The day started with grey skies, turned to rain and then became fairly sunny. A perfectly lovely Malawian day!
We met Jacque at 10:00 at K2 Taso the HIV/Aids health center that Peter and Jacque started several years ago. The MoonCatcher Project is housed in one of the outbuildings known as Cindy’s house (named after Dr. Brian Lisse’s wife). It’s wonderful to have a room just for the tailors with a sign saying this on the door. There are outlets so eventually we will have electricity to run the sewing machines. Now we use only treadle machines and are hoping to buy one more in Lilongwe this week so that we can keep three women sewing at a time.

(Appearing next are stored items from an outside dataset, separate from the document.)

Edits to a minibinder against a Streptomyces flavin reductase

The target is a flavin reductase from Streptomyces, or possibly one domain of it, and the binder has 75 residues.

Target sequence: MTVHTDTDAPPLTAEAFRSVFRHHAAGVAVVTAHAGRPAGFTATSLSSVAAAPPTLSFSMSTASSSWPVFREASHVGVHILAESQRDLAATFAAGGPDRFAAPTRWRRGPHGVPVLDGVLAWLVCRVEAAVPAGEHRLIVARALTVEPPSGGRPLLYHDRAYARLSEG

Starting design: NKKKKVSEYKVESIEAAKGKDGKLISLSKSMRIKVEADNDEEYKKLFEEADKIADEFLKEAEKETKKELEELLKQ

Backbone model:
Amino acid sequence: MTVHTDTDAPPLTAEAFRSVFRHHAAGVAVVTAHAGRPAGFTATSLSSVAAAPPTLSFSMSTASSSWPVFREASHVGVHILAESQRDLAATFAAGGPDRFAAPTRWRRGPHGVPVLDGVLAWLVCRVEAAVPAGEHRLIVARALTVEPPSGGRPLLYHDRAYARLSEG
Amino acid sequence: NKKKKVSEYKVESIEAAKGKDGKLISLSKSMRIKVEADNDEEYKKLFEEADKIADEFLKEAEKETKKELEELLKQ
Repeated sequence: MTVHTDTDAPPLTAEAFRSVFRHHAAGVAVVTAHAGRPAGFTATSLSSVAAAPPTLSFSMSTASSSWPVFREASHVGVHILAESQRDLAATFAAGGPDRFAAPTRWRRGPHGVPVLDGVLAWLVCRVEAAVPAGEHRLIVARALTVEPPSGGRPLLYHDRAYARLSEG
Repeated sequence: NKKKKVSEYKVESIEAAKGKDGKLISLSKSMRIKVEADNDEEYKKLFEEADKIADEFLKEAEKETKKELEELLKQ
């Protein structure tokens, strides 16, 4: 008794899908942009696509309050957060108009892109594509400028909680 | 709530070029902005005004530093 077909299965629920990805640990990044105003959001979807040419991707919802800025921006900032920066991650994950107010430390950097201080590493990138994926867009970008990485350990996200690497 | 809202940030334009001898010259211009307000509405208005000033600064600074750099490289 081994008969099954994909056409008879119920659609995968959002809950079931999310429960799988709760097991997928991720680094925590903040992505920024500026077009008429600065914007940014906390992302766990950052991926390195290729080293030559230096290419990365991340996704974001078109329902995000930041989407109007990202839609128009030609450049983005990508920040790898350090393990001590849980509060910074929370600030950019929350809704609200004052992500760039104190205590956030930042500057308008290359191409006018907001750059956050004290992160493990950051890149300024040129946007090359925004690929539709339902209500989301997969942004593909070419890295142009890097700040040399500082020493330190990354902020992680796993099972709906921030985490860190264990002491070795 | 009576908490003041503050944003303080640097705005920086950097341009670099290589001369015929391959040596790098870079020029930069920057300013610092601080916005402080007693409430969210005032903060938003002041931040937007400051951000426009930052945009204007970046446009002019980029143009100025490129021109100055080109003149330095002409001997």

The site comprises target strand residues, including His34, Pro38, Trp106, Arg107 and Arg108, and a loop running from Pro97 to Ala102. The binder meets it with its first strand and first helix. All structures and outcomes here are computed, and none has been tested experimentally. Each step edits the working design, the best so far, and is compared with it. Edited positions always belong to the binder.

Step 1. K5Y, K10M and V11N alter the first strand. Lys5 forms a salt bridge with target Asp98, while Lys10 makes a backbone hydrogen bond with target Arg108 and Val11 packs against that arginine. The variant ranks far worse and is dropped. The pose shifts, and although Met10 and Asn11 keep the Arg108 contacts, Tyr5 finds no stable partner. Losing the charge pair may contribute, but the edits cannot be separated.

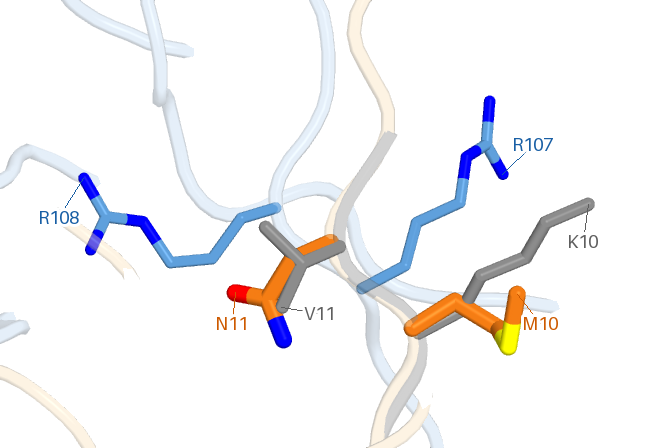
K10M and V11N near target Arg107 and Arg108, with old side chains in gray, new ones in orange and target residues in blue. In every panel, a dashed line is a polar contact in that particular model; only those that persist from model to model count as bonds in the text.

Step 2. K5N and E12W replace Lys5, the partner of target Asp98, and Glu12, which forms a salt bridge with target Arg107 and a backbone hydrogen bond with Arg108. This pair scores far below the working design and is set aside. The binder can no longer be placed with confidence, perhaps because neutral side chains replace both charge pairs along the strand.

It was fun to find 300 MoonCatcher kits on the tables in the new sewing room. It always amazes me that this project has grown so much and is in so many countries. On close inspection of the kits I found some problems that we set about correcting. Esme, Sophie and Elizabeth are new tailors. Phoebe and I taught them last year to use the machines and put together our kit. Sewing takes time to master and it’s incredible that these women have progressed as well as they have. We spent the day talking about the problems and figuring out how to make changes.

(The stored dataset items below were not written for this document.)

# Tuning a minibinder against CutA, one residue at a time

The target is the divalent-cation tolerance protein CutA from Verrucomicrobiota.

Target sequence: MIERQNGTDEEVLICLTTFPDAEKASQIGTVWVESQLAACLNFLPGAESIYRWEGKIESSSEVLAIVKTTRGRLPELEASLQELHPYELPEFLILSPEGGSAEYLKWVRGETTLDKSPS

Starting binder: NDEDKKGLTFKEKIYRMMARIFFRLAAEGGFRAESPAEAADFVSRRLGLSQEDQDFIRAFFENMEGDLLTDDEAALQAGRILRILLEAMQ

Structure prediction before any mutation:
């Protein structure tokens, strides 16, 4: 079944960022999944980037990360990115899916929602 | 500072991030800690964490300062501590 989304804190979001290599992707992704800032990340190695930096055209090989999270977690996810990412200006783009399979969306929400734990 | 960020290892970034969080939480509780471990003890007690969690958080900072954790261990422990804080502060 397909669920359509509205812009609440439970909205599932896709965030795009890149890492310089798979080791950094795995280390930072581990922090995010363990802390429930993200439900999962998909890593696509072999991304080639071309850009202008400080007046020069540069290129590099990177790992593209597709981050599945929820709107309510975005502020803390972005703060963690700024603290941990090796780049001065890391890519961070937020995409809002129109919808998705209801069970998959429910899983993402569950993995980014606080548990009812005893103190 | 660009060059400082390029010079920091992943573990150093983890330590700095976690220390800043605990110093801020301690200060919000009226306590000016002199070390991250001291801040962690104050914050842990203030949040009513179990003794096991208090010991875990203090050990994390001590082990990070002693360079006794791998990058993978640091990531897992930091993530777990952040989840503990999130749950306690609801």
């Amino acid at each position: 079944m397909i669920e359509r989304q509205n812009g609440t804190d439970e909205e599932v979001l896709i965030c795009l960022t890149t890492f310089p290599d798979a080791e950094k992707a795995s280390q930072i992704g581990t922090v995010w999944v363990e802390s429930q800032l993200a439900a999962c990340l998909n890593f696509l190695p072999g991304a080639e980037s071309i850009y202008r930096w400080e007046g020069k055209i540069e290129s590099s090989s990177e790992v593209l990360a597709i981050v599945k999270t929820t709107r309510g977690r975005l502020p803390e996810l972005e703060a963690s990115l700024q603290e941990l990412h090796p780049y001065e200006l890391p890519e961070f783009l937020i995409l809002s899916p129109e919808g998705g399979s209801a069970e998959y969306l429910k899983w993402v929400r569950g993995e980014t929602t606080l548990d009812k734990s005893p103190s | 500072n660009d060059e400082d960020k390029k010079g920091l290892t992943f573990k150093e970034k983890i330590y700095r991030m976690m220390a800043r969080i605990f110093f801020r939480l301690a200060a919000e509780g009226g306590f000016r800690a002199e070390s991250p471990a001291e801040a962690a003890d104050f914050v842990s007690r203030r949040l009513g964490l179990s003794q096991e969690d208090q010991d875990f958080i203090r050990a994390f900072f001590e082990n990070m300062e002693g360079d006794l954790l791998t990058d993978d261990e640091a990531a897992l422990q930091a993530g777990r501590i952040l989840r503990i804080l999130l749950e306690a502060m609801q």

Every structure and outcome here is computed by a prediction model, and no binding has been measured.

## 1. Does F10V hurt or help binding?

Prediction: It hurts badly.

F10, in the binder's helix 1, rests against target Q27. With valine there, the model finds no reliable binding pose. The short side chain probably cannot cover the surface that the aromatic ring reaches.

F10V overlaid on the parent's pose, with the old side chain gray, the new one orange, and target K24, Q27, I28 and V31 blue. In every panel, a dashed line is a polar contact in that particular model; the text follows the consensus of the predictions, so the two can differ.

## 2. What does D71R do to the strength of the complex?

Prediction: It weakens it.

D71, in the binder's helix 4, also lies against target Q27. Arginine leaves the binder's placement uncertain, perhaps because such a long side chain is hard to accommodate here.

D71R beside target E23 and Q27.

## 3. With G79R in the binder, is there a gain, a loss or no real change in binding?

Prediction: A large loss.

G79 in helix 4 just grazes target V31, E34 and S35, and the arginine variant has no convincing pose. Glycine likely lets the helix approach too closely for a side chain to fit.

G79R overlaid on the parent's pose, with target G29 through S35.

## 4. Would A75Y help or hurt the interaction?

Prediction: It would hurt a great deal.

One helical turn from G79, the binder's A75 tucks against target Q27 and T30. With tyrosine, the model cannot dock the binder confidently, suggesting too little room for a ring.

We found shoelaces that had been bought too short to go around a waist but after removing the elastic sewn to each one we are able to use them for drawstrings for our carry all bag. The fleece that was cut too narrow has been sewn to another piece to create a pad that is the right size. Tomorrow we’ll turn some of the waterproof bags to the other side so that the rubberized material will be on the inside. I’ve only taken a quick look at the carriers and some of them need to be repaired but we will figure this out. This kit isn’t easy to make but I know these women will get it right and the project will thrive.We stopped work at 5:00 and went with Elizabeth to visit her orphanage. There are 82 kids there ranging from seven weeks to twenty-one years old. Some have only one parent (mothers often die in childbirth); some have none having lost both parents to HIV/AIDS.

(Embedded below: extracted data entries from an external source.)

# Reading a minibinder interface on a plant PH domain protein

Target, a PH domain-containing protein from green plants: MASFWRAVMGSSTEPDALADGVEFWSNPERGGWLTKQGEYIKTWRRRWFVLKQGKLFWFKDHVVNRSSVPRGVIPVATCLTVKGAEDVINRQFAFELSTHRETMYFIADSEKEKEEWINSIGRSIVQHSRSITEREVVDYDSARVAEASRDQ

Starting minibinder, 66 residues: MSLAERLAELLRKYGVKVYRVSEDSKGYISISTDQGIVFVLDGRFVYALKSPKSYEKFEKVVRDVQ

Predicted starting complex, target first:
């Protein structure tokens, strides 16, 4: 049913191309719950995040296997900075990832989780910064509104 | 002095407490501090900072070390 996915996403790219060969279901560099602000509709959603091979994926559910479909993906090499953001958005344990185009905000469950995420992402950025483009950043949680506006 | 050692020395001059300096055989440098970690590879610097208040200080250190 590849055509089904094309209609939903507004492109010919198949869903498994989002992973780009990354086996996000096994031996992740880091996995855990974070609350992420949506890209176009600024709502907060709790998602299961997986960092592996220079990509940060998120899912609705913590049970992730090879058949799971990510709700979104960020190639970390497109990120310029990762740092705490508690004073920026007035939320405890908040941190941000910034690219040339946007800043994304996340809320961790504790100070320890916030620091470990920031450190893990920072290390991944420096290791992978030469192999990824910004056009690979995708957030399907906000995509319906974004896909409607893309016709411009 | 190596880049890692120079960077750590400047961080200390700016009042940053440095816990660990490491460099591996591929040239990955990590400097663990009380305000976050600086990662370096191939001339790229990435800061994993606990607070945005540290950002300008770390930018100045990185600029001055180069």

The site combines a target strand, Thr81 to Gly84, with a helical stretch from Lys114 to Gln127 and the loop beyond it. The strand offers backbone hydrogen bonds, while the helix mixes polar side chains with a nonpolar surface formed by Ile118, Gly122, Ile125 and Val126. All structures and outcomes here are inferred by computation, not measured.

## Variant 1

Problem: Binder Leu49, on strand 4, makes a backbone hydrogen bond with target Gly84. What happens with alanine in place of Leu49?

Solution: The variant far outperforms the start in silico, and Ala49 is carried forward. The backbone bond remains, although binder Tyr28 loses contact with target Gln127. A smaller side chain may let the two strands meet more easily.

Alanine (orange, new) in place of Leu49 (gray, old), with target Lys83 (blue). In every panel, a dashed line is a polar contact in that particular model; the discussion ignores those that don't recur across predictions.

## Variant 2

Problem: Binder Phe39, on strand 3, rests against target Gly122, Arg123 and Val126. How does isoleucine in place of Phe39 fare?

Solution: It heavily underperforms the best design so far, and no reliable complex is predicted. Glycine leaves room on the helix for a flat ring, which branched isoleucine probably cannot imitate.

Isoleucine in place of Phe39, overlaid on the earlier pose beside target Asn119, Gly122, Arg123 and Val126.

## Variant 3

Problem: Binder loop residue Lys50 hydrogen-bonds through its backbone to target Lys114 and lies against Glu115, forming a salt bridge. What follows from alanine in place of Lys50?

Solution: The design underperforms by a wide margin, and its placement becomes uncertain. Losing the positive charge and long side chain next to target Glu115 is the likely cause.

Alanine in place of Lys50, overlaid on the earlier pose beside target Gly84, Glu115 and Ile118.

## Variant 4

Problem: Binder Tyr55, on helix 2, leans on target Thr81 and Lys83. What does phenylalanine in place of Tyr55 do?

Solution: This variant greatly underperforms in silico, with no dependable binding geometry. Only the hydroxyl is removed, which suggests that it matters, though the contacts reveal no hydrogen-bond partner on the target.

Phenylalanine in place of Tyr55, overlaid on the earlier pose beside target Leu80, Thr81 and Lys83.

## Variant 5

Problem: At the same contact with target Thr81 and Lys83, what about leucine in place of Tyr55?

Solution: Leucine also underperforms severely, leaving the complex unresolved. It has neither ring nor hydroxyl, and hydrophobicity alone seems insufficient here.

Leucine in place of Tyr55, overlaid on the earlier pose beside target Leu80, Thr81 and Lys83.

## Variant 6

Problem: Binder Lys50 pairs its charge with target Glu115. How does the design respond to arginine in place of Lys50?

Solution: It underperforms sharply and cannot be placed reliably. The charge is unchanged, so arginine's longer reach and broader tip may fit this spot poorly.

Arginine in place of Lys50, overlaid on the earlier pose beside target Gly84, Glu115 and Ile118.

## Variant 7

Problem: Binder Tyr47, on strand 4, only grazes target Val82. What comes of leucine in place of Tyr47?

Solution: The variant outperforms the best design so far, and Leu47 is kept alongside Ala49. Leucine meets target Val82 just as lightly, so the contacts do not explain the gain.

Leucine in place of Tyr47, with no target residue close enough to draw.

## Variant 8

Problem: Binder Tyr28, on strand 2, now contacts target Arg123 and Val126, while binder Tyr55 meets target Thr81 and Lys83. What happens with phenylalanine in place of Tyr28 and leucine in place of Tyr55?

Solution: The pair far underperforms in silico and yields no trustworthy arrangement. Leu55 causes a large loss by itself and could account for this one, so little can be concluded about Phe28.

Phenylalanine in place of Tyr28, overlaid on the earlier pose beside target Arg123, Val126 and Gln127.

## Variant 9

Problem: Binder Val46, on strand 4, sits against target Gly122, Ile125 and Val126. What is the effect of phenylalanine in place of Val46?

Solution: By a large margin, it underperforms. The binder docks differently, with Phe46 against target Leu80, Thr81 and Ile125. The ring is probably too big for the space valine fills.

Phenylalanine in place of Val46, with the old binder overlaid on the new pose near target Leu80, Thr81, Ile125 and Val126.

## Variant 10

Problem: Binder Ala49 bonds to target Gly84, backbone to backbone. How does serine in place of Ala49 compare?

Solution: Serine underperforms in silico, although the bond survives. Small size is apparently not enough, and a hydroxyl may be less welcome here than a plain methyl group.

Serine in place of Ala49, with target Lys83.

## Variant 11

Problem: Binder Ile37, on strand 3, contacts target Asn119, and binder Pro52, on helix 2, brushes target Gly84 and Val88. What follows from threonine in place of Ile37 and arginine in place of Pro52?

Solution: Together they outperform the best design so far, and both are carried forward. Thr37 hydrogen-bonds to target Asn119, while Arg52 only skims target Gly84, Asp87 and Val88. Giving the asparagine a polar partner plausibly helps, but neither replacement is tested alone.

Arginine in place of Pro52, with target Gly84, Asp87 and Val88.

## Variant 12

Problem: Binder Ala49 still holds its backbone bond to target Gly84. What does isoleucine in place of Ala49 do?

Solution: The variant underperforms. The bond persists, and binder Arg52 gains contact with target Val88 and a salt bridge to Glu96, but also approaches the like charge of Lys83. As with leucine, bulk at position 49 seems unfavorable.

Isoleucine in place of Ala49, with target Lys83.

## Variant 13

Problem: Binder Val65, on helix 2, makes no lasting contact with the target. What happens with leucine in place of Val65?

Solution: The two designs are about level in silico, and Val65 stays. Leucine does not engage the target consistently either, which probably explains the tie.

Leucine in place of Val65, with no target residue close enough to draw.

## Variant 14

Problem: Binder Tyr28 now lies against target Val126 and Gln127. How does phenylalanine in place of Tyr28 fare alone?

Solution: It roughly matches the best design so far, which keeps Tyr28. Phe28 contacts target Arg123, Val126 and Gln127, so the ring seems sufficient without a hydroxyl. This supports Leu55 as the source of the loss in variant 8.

As we walked to the building we found little sweaty hands reaching to hold ours and before long we felt like pied pipers with crowds of little ones following us. Inside Kelly and I picked up infants loving the feeling of holding these sweet babies while they stared and smiled at us. No, I’m not coming home with a baby, but I can see why it would be tempting.
Back at Andy and Alice’s house we found hot tea and popcorn. Made me think of my father-in-law who loved popcorn more than any other food. Here’s to you Norm!
Kelly asked me what the lessons of the day are. Wow! I guess for me it’s always a lesson about patience and compassion. I don’t like having to tell someone that something is wrong and having to correct the sewing all day was hard for me. I knew it had to be done in order to make a beautiful product both for the schoolgirls and for the pride of the tailors. I hope I was kind and gentle about this.